=== Begin Enclosure ===

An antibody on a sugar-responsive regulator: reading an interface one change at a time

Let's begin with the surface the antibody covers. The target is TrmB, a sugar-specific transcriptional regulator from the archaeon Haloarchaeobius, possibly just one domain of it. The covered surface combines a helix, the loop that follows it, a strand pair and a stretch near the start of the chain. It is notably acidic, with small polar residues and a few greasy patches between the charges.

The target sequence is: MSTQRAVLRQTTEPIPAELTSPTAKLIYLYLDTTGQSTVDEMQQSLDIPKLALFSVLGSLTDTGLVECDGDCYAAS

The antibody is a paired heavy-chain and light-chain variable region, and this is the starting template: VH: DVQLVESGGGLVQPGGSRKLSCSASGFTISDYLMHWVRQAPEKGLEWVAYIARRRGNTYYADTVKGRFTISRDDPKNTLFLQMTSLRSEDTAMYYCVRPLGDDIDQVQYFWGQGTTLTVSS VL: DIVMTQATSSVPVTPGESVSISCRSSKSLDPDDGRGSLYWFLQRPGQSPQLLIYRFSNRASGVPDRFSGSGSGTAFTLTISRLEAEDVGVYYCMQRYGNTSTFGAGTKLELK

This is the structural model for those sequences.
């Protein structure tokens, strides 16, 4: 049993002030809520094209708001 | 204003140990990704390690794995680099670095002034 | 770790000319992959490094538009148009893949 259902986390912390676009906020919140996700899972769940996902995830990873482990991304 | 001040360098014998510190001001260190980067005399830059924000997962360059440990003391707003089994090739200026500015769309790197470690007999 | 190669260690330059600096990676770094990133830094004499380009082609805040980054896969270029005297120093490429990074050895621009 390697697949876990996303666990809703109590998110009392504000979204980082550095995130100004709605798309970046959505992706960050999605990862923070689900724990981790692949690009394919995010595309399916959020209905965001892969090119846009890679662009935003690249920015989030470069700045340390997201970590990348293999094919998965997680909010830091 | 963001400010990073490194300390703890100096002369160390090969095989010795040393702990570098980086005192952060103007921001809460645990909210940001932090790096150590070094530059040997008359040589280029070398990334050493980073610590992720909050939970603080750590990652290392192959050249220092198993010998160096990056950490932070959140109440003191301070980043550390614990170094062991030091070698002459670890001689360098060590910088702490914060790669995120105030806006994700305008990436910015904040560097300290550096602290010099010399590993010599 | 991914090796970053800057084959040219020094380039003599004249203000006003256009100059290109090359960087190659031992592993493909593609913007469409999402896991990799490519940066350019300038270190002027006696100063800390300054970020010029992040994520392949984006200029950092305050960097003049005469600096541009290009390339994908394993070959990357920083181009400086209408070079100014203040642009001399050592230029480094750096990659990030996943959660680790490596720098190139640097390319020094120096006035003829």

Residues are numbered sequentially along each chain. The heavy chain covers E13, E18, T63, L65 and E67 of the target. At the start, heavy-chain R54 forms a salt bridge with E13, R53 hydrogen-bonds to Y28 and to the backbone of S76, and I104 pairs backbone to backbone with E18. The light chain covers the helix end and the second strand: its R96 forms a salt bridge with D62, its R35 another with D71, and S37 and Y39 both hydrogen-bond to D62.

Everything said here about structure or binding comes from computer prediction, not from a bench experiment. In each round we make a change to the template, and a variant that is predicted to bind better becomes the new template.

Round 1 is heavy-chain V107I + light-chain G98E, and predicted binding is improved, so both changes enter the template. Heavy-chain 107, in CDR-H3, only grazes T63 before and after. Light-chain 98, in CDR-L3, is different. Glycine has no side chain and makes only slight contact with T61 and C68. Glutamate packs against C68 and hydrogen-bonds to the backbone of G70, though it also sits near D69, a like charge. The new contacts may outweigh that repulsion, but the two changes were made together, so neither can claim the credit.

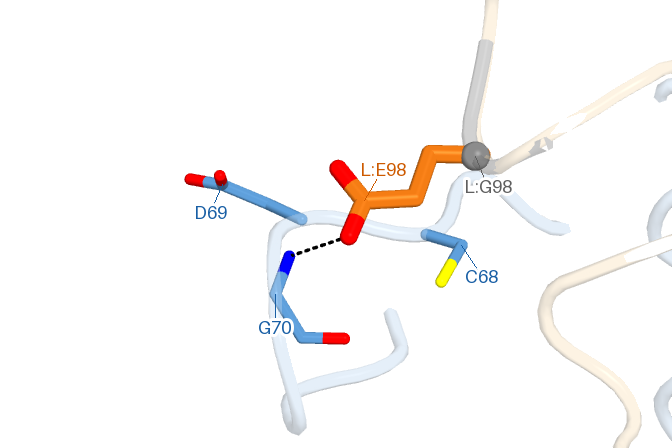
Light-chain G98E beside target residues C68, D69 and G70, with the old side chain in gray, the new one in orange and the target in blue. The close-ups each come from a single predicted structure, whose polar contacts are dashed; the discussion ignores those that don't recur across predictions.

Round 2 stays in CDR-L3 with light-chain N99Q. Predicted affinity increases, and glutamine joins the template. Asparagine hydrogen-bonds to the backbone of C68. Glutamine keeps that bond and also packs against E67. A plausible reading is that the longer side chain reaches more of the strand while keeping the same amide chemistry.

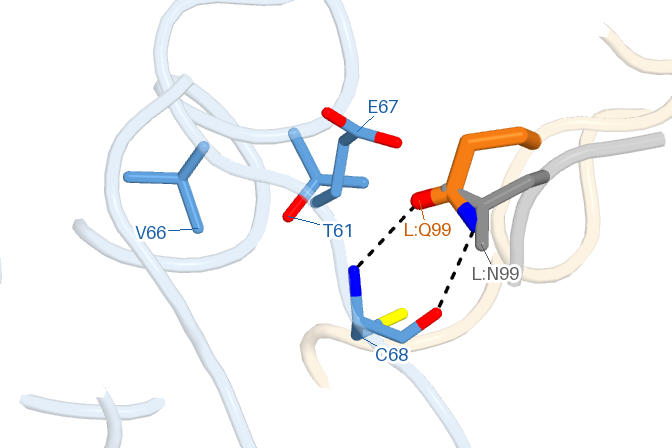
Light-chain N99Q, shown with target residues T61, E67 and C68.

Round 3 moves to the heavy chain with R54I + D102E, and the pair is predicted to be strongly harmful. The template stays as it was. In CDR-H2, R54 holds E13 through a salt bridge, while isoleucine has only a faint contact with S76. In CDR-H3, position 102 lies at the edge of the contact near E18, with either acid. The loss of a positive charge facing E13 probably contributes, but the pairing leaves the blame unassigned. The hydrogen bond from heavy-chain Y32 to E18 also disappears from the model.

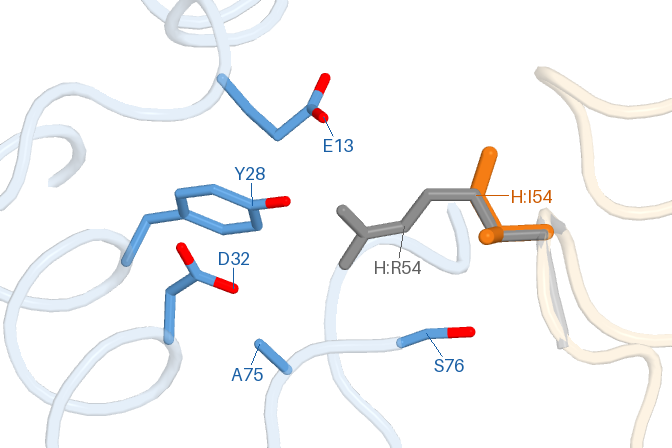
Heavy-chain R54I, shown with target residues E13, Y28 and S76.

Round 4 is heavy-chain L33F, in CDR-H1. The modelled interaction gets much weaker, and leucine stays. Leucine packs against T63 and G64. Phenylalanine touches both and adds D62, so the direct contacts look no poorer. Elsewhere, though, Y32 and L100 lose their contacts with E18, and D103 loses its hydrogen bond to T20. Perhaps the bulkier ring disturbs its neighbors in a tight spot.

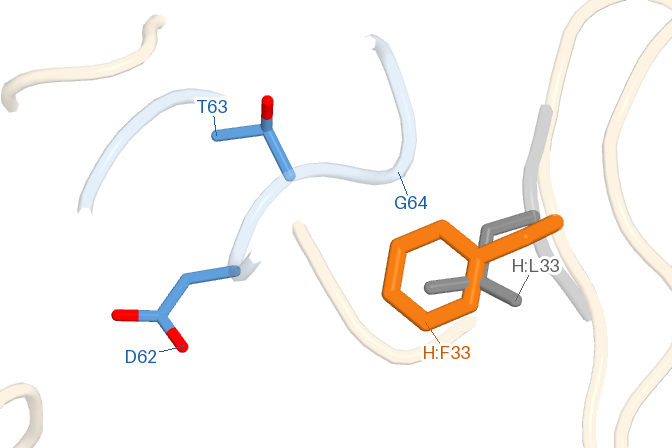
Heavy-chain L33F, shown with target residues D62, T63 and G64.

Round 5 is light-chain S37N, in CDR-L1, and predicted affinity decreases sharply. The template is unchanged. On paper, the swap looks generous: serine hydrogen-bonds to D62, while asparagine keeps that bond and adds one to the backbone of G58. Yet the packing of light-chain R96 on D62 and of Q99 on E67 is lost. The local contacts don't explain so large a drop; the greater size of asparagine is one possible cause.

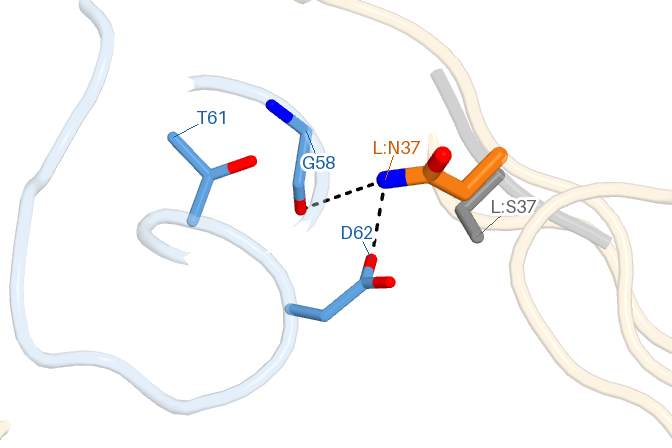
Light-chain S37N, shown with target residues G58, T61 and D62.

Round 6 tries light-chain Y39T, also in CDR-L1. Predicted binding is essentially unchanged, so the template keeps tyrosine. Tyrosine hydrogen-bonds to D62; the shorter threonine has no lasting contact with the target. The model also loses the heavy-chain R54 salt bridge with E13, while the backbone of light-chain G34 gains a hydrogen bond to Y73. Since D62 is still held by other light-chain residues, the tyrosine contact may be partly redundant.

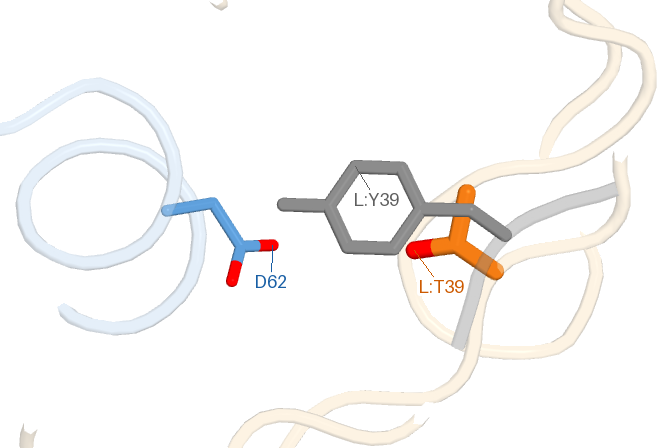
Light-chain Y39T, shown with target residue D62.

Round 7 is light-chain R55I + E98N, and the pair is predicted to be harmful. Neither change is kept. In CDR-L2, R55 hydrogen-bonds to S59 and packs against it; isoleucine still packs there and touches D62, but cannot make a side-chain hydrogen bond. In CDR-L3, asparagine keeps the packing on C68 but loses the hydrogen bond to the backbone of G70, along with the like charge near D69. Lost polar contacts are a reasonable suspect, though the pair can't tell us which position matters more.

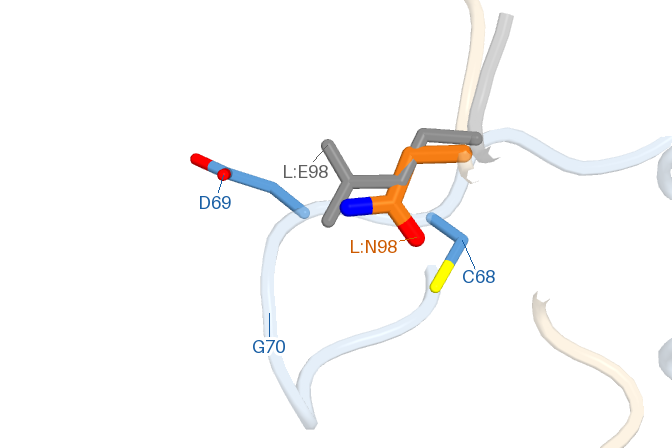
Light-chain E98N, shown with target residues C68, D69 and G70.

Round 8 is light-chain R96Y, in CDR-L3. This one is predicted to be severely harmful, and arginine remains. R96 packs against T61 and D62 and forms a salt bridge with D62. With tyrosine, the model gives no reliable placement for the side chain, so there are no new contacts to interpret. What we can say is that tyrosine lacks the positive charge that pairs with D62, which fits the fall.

=== End Enclosure ===

▸ **WHAT YOU HAVE TO DO**: What lines in the data above contain the word "sugar"? Show them all.

▸ **OUTPUT BELOW**:
An antibody on a sugar-responsive regulator: reading an interface one change at a time
Let's begin with the surface the antibody covers. The target is TrmB, a sugar-specific transcriptional regulator from the archaeon Haloarchaeobius, possibly just one domain of it. The covered surface combines a helix, the loop that follows it, a strand pair and a stretch near the start of the chain. It is notably acidic, with small polar residues and a few greasy patches between the charges.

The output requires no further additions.